Jeannine Brown, Wyndy Corbin Reuschling & Evan Rosa

Enemy Love: Mapping the Terrain

Professor of New Testament, Bethel Seminary
CCT Director / Editor of The Table / Adjunct Professor of Philosophy, Biola University
June 9, 2017

Insight on the complexities as well as the practical outworkings of the difficult but central command of loving our enemies.

Transcript:

One place that I’d really like to probe and press is the call to enemy love. Matthew 5, we have this hard teaching, you might say, of Jesus to love your enemy and pray for the one that persecutes you. How do we make sense of that in such, really in some cases, very dire circumstances for people who are severely wronged, severely harmed. Maybe in a societal context where there already is the concept of there’s oppression. The power dynamic has not tilted in their favor. What do we make of this particular teaching?
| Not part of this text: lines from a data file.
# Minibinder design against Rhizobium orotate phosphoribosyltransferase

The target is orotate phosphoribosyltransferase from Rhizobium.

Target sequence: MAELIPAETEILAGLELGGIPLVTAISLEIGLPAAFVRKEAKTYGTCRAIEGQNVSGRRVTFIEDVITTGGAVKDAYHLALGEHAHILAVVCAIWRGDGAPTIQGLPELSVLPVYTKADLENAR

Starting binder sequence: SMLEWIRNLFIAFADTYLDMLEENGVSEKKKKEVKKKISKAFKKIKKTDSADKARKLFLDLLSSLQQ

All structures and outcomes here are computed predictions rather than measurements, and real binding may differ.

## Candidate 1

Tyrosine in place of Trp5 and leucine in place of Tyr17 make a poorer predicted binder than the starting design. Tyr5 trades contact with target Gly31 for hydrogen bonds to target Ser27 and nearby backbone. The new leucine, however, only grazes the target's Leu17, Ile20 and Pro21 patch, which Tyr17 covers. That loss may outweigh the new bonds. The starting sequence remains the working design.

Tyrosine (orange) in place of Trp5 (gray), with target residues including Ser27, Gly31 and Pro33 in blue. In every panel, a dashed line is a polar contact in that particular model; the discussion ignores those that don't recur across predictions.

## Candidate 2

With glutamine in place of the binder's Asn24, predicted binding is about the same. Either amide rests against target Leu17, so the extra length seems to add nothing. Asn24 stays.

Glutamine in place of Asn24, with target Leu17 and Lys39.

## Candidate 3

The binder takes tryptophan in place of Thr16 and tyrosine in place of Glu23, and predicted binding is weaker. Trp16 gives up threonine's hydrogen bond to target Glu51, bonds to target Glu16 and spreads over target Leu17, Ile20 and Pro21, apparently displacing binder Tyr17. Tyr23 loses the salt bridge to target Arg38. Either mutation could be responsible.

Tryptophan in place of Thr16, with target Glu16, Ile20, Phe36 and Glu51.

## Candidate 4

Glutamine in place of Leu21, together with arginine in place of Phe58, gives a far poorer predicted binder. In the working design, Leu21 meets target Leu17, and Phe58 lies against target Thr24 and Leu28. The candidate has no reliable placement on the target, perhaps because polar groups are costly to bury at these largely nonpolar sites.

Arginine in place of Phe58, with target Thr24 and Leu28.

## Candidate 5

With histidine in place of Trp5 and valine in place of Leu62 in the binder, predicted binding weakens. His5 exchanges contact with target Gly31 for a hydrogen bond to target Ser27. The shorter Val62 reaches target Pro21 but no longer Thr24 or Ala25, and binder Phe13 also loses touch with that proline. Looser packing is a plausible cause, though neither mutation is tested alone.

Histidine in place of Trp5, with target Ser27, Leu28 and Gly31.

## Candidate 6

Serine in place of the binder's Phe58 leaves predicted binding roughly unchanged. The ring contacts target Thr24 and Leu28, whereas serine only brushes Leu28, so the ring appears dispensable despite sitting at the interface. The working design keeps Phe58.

Yes, well the question of what does love mean in that context is such an important one. It has high stakes, so it’s relatively easy to say Jesus said that. What does that kind of love mean? How does that even redefine terrain? My daughter said to me once, “Mom, if Jesus called us to love our enemies, doesn’t that kind of make them not our enemies anymore?” I think the language shifting, or the sense of being really clear on what our language is. If we define someone as an enemy, and I think in our context it feels like we’re really ready to define lots of people as enemies or political discourse

Evan: Political opposition, moral opposition. Boundaries and actual states of minds.
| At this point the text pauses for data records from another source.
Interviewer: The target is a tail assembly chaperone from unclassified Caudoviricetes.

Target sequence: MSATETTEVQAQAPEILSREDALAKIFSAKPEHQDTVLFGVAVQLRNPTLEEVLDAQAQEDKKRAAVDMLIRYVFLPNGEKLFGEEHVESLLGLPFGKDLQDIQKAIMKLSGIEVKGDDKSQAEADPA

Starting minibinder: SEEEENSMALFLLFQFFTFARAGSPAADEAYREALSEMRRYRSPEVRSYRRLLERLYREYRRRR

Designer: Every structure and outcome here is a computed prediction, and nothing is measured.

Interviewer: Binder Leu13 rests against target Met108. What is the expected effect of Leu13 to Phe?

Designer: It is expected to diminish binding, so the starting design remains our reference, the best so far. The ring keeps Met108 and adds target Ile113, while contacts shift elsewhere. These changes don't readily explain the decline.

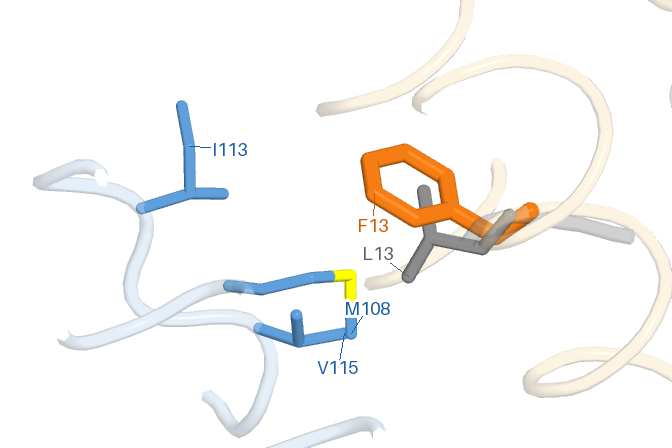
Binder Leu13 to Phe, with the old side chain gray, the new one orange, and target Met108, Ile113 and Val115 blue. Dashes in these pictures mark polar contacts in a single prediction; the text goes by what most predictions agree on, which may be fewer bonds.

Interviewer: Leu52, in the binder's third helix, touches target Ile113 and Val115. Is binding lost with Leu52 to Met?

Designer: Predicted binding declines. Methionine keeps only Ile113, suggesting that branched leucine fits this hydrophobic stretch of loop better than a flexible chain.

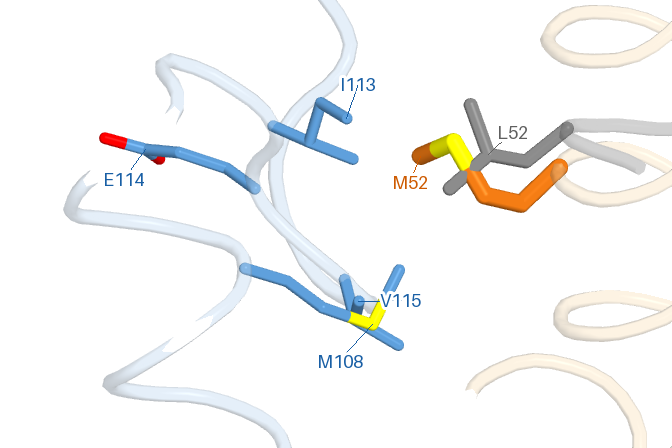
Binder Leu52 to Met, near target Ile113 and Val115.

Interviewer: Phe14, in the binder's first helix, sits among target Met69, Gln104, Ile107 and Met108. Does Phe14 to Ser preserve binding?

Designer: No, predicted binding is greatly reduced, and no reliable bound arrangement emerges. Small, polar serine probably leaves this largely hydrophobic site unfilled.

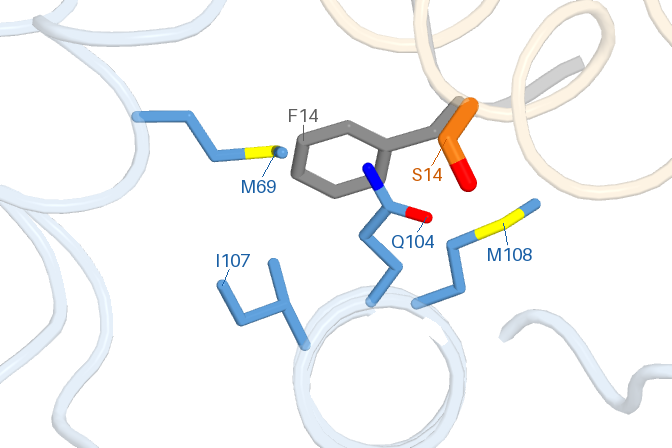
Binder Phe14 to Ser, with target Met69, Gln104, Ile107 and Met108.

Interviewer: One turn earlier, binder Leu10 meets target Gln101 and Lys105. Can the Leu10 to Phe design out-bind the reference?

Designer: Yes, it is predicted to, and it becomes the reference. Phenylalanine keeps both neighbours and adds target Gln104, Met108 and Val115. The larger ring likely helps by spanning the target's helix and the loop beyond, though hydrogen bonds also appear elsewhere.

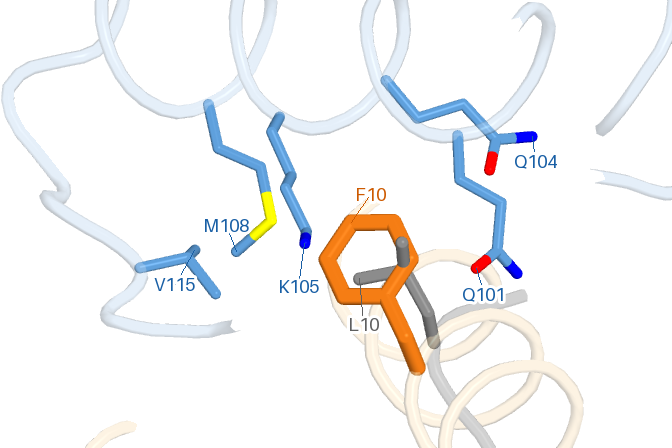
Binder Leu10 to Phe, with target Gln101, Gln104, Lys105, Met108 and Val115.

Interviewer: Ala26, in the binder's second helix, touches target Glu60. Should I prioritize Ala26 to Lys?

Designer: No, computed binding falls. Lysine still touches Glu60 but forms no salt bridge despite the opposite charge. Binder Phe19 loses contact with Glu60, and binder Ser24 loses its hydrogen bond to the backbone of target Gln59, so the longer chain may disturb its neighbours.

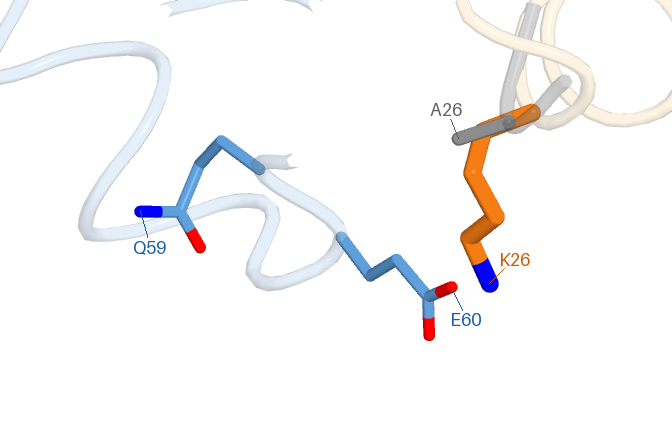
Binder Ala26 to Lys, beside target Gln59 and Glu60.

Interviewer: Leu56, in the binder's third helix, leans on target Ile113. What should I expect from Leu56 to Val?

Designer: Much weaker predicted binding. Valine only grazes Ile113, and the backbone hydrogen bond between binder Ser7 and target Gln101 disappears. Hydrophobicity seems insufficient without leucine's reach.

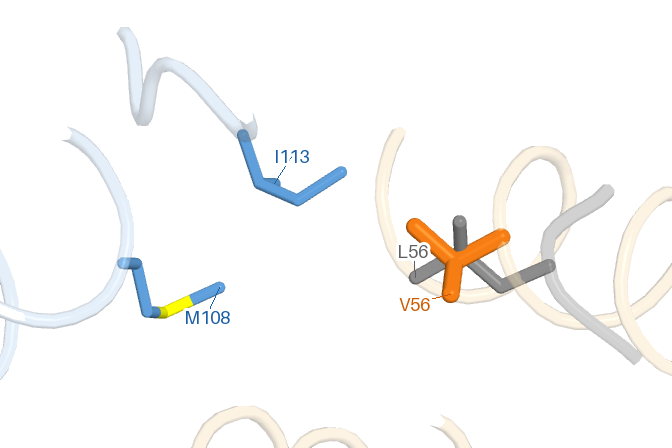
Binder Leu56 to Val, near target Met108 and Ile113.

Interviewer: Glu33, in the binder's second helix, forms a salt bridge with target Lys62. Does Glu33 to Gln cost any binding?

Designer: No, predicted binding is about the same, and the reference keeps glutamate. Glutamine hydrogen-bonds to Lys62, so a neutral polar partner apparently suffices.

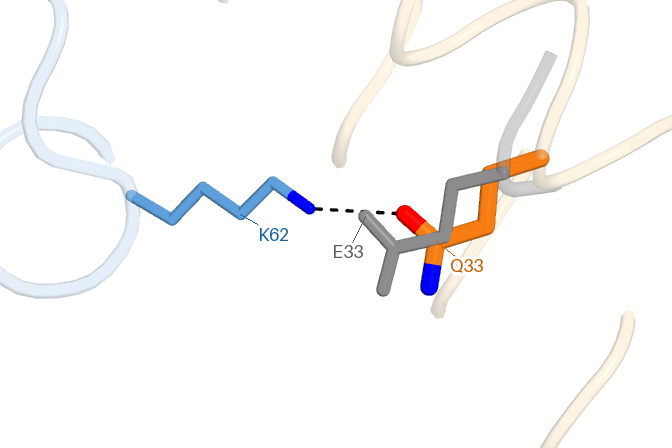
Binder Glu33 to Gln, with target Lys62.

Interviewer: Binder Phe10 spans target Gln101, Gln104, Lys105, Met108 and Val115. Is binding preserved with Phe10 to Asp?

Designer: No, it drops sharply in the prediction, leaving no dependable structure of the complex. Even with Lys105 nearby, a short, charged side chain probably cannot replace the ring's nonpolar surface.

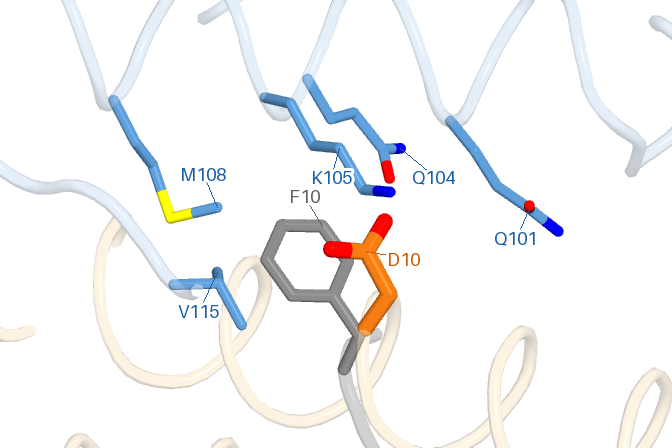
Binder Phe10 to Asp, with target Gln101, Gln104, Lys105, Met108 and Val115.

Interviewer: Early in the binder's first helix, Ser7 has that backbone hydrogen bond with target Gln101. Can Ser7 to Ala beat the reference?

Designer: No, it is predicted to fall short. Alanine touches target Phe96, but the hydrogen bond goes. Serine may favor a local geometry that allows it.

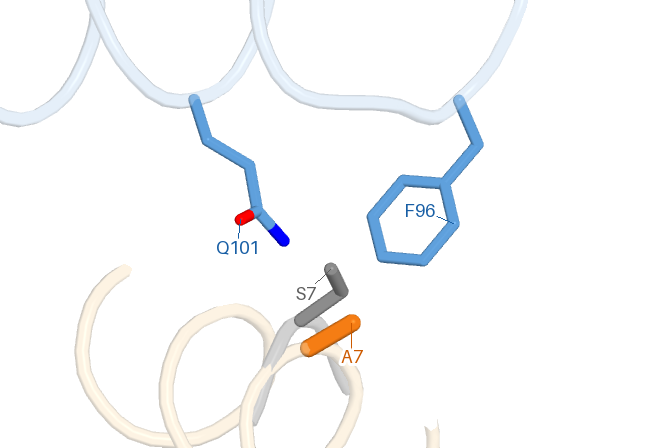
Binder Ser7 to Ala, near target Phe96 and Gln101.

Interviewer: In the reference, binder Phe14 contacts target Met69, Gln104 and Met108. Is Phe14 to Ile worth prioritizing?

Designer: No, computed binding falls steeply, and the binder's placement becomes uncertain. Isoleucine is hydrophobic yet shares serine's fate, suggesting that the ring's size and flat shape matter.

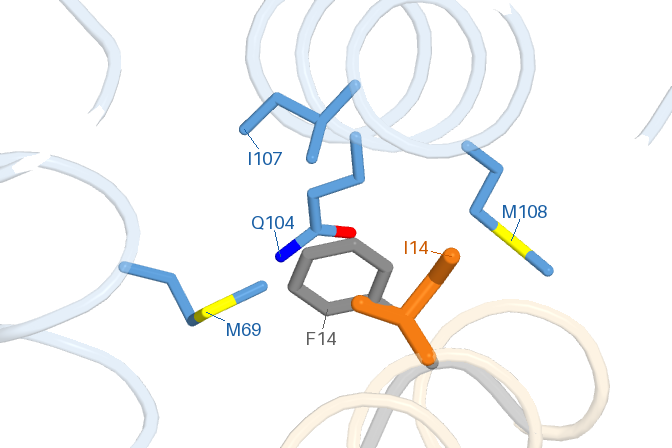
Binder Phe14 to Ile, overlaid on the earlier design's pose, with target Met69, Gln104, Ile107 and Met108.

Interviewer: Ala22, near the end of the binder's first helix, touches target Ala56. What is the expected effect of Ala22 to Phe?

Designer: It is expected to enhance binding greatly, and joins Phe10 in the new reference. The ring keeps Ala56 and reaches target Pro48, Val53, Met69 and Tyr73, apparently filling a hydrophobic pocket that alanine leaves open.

I’m not sure we should impose all of that we call everyone our enemy in that first century context on Matthew’s Jesus. How do we name those in our lives we have real opposition with, or there’s very great difference with? Or there’s fear related to it because we just don’t know the other very well.

Often, a way that boundaries get drawn really strongly is because we’re fearful of the other. We don’t know what they’re going to do to us. Maybe I’ll let you jump in here, that kind of sense of naming. Even naming his enemy can be problematic if we simply want to name almost everyone outside of our little group as enemies.

The language thing, I struggle with the enemy language. I mean I struggled with it, it is hard. You have this context of Jesus’ teaching and then Jesus’s own example and this, what seems to me, to be this assumption in Scripture that we’re enemies of God. That we are also identified as enemies.

So I was thinking Jeannine, when you were talking about this idea of naming, when people use the large things like enemy, I find this to my ‘spicions arouse when I hear suffering. There seems to be degrees and cause that we need to be very particular about. Somebody who annoys me is not my enemy, and yet, I think in our context, any kind of inconvenience cause to myself. Somebody’s against me; therefore, they are my enemy. Which again dilutes what an enemy actually is.

We dilute love and we dilute enemies [speaking over each other].

The sobering thing for me thinking about the enemy love is it’s easy to be uni-directional and immediately think that “Well who are my enemies?” Without giving much pause to thinking who counts me as an enemy.

I don’t know Evan, maybe in response to your question about the context of oppression and the ways in which certain people benefit from a set of social arrangements. In many ways, I could be identified as an enemy because of sets of privileges that I have that actually diminish the well-being. Maybe not intentionally. Isn’t this the challenge of a global market? Not intentionally, but my purchasing practices, my consumption practices can be harmful.

Evan: Yeah.

But I would not see myself as an enemy but maybe others do. For me, that’s kind of a sobering place to start isn’t it? Think on whose list would my name appear?

Or your category.

That’s right. What kind of forbearance, what kind of mercy, what kind of forgiveness is extended to me in even in ways I don’t understand.